崔鈺又瞥了他一眼,道:“你不必急着說話,把話放慢一點,就不會顯得口吃了。”
崔長儒垂眉,惜字如金:“哦。”
崔鈺拍拍身側的空位,示意他坐下,道:“你知道你親事成了麼?”
崔長儒臉一紅,低下眉:“嗯。”
崔鈺十分八卦地追問:“王家千金是怎麼遇上你的?”還非他不嫁,着實稀奇。
少年十分拘謹,手指尖無措地絞着,吐字依舊簡潔:“拜師門時。”
他這麼惜字地說話,確實將口喫的毛病被掩去了,崔鈺只能艱難地猜測他話中的意思:“你是說,你出門拜師時遇上她的?”
她弟弟可宅了,當世宅男,無事基本不出門,只是閒在家裏鑽研木工,倒還鑽研出門道來了,竟讓眼高於頂的公輸聞誇讚,收他爲弟子。
崔長儒點頭,比劃道:“問路。”
說着,他又低下了頭。
他很少出門,只是在聽說了公輸聞的名號之後才肯邁出大門拜師。
只是他不認路,又內向拘謹,好不容易逮着一個姑娘想問個路,卻先教她那嬌媚的模樣給晃花了眼。

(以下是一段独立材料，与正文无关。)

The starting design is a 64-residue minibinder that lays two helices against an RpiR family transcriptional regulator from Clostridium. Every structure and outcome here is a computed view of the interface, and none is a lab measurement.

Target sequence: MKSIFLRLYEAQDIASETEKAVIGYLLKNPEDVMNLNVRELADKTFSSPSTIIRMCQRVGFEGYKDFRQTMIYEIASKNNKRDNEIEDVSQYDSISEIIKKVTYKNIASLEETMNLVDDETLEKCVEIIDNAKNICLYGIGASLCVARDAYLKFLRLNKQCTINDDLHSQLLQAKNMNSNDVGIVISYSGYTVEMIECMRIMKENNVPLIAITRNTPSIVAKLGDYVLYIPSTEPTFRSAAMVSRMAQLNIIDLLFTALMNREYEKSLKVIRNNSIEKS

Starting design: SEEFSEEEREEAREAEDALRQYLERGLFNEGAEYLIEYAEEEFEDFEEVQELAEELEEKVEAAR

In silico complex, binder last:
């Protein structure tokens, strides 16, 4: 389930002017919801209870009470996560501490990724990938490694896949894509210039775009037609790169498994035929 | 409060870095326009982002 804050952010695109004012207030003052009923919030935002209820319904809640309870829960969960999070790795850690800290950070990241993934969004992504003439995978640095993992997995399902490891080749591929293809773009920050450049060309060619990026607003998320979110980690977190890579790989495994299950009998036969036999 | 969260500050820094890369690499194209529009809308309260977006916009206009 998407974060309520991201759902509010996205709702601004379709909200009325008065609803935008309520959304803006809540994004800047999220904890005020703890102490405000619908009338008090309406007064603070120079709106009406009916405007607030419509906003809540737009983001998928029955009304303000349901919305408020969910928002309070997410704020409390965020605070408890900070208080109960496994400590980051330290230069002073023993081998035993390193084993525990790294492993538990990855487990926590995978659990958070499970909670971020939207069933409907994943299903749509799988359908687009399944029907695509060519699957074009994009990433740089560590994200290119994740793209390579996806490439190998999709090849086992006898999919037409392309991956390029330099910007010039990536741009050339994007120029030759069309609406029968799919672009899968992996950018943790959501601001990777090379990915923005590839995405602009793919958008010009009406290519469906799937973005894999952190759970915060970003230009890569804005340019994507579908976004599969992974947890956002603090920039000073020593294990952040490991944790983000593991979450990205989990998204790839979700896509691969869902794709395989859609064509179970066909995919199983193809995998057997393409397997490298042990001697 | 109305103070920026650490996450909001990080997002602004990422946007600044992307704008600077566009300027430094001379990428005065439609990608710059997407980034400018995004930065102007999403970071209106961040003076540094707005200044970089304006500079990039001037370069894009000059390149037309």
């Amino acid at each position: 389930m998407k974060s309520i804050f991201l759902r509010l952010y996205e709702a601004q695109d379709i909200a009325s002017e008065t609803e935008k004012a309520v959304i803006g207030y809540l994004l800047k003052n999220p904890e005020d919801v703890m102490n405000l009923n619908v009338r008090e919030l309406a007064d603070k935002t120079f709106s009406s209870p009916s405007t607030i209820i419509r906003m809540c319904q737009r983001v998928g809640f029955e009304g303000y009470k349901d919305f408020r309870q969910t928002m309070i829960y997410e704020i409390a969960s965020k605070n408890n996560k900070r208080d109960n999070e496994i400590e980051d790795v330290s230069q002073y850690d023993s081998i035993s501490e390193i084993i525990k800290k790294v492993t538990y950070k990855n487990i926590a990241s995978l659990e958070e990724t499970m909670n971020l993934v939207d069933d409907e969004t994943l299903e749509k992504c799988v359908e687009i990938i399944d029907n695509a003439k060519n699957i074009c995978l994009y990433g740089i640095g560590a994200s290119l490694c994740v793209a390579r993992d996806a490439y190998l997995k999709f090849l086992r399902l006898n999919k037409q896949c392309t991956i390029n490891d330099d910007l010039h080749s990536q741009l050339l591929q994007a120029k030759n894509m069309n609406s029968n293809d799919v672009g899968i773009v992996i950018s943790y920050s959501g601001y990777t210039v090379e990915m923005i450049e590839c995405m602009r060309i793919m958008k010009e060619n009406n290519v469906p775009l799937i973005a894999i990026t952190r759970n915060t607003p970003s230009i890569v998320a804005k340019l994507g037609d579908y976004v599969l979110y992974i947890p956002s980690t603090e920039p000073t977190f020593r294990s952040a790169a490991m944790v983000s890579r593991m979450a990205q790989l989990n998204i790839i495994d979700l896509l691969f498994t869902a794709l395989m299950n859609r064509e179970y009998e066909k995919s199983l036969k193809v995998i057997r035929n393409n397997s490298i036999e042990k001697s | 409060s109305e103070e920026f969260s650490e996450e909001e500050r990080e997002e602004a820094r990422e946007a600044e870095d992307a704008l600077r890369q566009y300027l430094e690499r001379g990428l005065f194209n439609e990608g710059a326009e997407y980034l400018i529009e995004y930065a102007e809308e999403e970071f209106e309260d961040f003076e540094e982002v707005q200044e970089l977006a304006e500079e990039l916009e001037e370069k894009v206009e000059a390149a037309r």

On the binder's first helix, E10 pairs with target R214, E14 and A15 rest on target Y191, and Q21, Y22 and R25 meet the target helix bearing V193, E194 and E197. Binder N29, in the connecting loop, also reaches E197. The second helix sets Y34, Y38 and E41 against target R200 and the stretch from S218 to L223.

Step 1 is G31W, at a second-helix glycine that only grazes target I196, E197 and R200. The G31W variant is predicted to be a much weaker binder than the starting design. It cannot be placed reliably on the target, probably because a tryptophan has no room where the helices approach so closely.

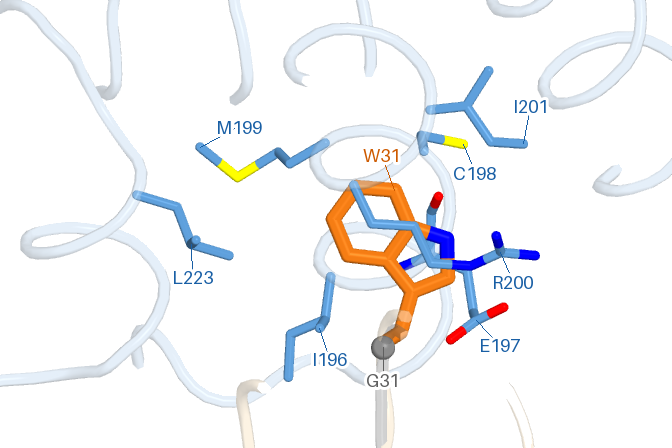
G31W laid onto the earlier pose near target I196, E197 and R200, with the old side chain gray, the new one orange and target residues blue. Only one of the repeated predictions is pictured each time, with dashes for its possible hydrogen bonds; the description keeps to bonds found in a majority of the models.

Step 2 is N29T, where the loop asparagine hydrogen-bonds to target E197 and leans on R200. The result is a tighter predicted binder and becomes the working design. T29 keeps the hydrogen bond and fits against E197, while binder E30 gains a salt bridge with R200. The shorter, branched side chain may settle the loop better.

她的模樣確實漂亮,眉如細柳,眼波流慧,整個人清麗的如映煙淡月,顰蹙之間具是風情。
崔長儒很少接觸女人,接觸的最多的就是母親和姐姐。
陌生女人倒是頭一遭接觸,他登時緊張不已,口喫的毛病又犯了,結結巴巴纔開口問人家路線。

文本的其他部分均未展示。